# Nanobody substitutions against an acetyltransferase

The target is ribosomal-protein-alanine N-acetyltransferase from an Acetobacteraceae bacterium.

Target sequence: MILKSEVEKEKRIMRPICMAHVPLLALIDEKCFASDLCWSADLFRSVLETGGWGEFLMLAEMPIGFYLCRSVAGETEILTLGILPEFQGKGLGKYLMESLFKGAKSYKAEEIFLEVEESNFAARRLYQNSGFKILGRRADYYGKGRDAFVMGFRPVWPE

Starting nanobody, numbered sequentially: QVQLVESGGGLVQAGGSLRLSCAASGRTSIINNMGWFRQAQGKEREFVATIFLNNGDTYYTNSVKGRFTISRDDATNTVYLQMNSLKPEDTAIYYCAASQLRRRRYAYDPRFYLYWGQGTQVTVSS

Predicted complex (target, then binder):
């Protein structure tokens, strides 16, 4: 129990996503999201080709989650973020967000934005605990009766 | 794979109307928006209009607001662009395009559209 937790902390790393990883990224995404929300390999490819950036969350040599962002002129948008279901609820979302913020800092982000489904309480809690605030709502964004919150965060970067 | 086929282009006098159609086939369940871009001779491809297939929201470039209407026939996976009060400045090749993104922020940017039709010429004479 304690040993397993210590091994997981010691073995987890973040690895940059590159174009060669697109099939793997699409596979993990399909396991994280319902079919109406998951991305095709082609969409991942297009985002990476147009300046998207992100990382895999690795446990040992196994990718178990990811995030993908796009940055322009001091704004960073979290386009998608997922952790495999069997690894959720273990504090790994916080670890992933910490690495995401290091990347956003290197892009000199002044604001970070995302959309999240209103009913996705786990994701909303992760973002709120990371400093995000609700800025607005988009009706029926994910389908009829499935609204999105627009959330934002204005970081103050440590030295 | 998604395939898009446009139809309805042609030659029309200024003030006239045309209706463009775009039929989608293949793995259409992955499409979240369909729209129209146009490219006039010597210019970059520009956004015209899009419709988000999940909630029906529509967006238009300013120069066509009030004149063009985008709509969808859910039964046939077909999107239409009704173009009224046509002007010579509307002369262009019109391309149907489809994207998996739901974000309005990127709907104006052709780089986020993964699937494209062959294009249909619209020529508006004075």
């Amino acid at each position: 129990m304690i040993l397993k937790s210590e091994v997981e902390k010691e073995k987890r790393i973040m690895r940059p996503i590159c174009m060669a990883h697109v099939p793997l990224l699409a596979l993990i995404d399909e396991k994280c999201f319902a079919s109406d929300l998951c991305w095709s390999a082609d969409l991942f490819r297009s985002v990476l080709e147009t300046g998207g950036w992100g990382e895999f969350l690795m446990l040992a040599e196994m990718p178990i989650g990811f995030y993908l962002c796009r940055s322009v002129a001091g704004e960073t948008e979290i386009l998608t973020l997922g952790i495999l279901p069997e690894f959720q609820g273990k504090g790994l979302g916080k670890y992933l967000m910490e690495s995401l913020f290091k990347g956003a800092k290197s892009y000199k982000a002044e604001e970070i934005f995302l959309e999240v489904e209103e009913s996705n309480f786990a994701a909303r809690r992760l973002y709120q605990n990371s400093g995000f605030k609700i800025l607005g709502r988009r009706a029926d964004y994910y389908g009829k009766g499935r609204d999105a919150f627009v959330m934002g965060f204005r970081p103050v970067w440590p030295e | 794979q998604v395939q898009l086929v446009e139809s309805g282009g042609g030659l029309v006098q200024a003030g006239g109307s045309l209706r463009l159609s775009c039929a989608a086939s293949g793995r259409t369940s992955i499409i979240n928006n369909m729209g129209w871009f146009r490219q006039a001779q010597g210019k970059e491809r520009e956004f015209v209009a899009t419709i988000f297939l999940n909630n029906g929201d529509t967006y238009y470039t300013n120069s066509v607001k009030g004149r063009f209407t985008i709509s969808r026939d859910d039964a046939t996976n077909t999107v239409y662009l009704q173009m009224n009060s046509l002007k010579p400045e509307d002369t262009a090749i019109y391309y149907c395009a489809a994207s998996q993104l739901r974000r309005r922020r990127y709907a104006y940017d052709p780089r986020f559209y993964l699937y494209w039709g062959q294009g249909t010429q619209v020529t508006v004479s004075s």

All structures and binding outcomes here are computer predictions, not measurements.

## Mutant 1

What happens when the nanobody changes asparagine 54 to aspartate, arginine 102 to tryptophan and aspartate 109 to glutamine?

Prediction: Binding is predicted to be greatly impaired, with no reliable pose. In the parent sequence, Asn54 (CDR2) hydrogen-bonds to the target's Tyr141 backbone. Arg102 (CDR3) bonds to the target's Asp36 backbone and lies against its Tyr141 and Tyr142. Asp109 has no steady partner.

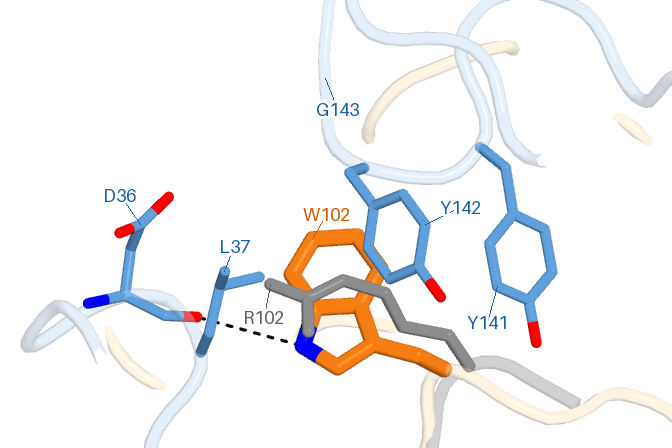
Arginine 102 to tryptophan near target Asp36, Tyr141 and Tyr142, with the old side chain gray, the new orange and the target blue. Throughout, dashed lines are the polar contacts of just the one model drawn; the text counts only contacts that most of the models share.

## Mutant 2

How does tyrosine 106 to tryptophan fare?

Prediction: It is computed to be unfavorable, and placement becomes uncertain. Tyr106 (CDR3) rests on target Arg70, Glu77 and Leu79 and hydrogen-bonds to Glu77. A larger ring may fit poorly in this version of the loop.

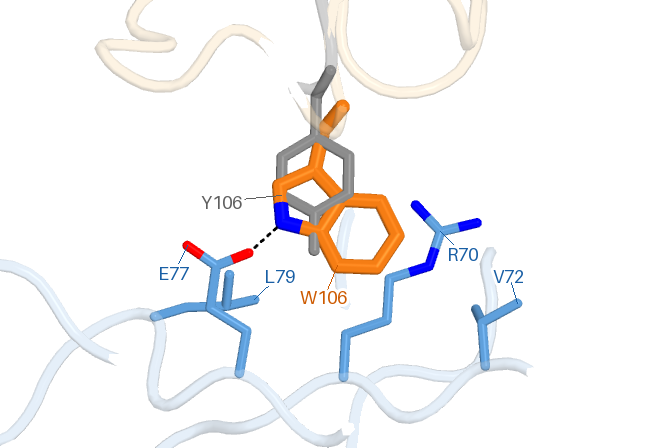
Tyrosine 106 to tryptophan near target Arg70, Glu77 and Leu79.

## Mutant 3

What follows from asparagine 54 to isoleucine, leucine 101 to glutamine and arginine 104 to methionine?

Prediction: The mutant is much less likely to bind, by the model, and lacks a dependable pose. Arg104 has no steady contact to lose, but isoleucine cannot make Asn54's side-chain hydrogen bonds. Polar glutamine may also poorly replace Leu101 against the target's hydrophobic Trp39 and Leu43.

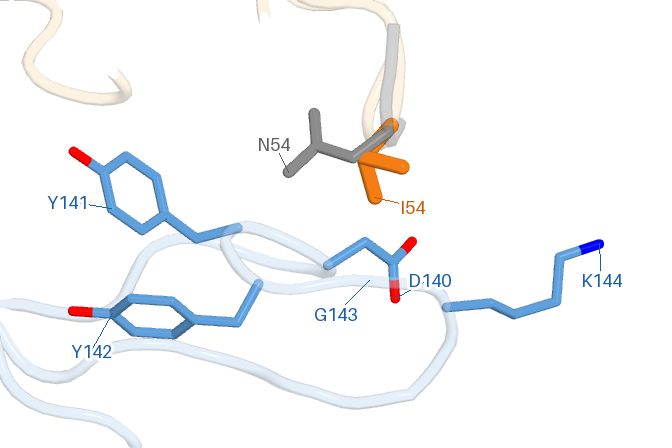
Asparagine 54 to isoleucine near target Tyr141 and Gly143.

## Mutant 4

■ TASK INSTRUCTIONS:
Output the whole listing exactly. Pictures stay out.

■ YOUR SOLUTION:
# Nanobody substitutions against an acetyltransferase

The target is ribosomal-protein-alanine N-acetyltransferase from an Acetobacteraceae bacterium.

Target sequence: MILKSEVEKEKRIMRPICMAHVPLLALIDEKCFASDLCWSADLFRSVLETGGWGEFLMLAEMPIGFYLCRSVAGETEILTLGILPEFQGKGLGKYLMESLFKGAKSYKAEEIFLEVEESNFAARRLYQNSGFKILGRRADYYGKGRDAFVMGFRPVWPE

Starting nanobody, numbered sequentially: QVQLVESGGGLVQAGGSLRLSCAASGRTSIINNMGWFRQAQGKEREFVATIFLNNGDTYYTNSVKGRFTISRDDATNTVYLQMNSLKPEDTAIYYCAASQLRRRRYAYDPRFYLYWGQGTQVTVSS

Predicted complex (target, then binder):
């Protein structure tokens, strides 16, 4: 129990996503999201080709989650973020967000934005605990009766 | 794979109307928006209009607001662009395009559209 937790902390790393990883990224995404929300390999490819950036969350040599962002002129948008279901609820979302913020800092982000489904309480809690605030709502964004919150965060970067 | 086929282009006098159609086939369940871009001779491809297939929201470039209407026939996976009060400045090749993104922020940017039709010429004479 304690040993397993210590091994997981010691073995987890973040690895940059590159174009060669697109099939793997699409596979993990399909396991994280319902079919109406998951991305095709082609969409991942297009985002990476147009300046998207992100990382895999690795446990040992196994990718178990990811995030993908796009940055322009001091704004960073979290386009998608997922952790495999069997690894959720273990504090790994916080670890992933910490690495995401290091990347956003290197892009000199002044604001970070995302959309999240209103009913996705786990994701909303992760973002709120990371400093995000609700800025607005988009009706029926994910389908009829499935609204999105627009959330934002204005970081103050440590030295 | 998604395939898009446009139809309805042609030659029309200024003030006239045309209706463009775009039929989608293949793995259409992955499409979240369909729209129209146009490219006039010597210019970059520009956004015209899009419709988000999940909630029906529509967006238009300013120069066509009030004149063009985008709509969808859910039964046939077909999107239409009704173009009224046509002007010579509307002369262009019109391309149907489809994207998996739901974000309005990127709907104006052709780089986020993964699937494209062959294009249909619209020529508006004075």
């Amino acid at each position: 129990m304690i040993l397993k937790s210590e091994v997981e902390k010691e073995k987890r790393i973040m690895r940059p996503i590159c174009m060669a990883h697109v099939p793997l990224l699409a596979l993990i995404d399909e396991k994280c999201f319902a079919s109406d929300l998951c991305w095709s390999a082609d969409l991942f490819r297009s985002v990476l080709e147009t300046g998207g950036w992100g990382e895999f969350l690795m446990l040992a040599e196994m990718p178990i989650g990811f995030y993908l962002c796009r940055s322009v002129a001091g704004e960073t948008e979290i386009l998608t973020l997922g952790i495999l279901p069997e690894f959720q609820g273990k504090g790994l979302g916080k670890y992933l967000m910490e690495s995401l913020f290091k990347g956003a800092k290197s892009y000199k982000a002044e604001e970070i934005f995302l959309e999240v489904e209103e009913s996705n309480f786990a994701a909303r809690r992760l973002y709120q605990n990371s400093g995000f605030k609700i800025l607005g709502r988009r009706a029926d964004y994910y389908g009829k009766g499935r609204d999105a919150f627009v959330m934002g965060f204005r970081p103050v970067w440590p030295e | 794979q998604v395939q898009l086929v446009e139809s309805g282009g042609g030659l029309v006098q200024a003030g006239g109307s045309l209706r463009l159609s775009c039929a989608a086939s293949g793995r259409t369940s992955i499409i979240n928006n369909m729209g129209w871009f146009r490219q006039a001779q010597g210019k970059e491809r520009e956004f015209v209009a899009t419709i988000f297939l999940n909630n029906g929201d529509t967006y238009y470039t300013n120069s066509v607001k009030g004149r063009f209407t985008i709509s969808r026939d859910d039964a046939t996976n077909t999107v239409y662009l009704q173009m009224n009060s046509l002007k010579p400045e509307d002369t262009a090749i019109y391309y149907c395009a489809a994207s998996q993104l739901r974000r309005r922020r990127y709907a104006y940017d052709p780089r986020f559209y993964l699937y494209w039709g062959q294009g249909t010429q619209v020529t508006v004479s004075s």

All structures and binding outcomes here are computer predictions, not measurements.

## Mutant 1

What happens when the nanobody changes asparagine 54 to aspartate, arginine 102 to tryptophan and aspartate 109 to glutamine?

Prediction: Binding is predicted to be greatly impaired, with no reliable pose. In the parent sequence, Asn54 (CDR2) hydrogen-bonds to the target's Tyr141 backbone. Arg102 (CDR3) bonds to the target's Asp36 backbone and lies against its Tyr141 and Tyr142. Asp109 has no steady partner.

Arginine 102 to tryptophan near target Asp36, Tyr141 and Tyr142, with the old side chain gray, the new orange and the target blue. Throughout, dashed lines are the polar contacts of just the one model drawn; the text counts only contacts that most of the models share.

## Mutant 2

How does tyrosine 106 to tryptophan fare?

Prediction: It is computed to be unfavorable, and placement becomes uncertain. Tyr106 (CDR3) rests on target Arg70, Glu77 and Leu79 and hydrogen-bonds to Glu77. A larger ring may fit poorly in this version of the loop.

Tyrosine 106 to tryptophan near target Arg70, Glu77 and Leu79.

## Mutant 3

What follows from asparagine 54 to isoleucine, leucine 101 to glutamine and arginine 104 to methionine?

Prediction: The mutant is much less likely to bind, by the model, and lacks a dependable pose. Arg104 has no steady contact to lose, but isoleucine cannot make Asn54's side-chain hydrogen bonds. Polar glutamine may also poorly replace Leu101 against the target's hydrophobic Trp39 and Leu43.

Asparagine 54 to isoleucine near target Tyr141 and Gly143.

## Mutant 4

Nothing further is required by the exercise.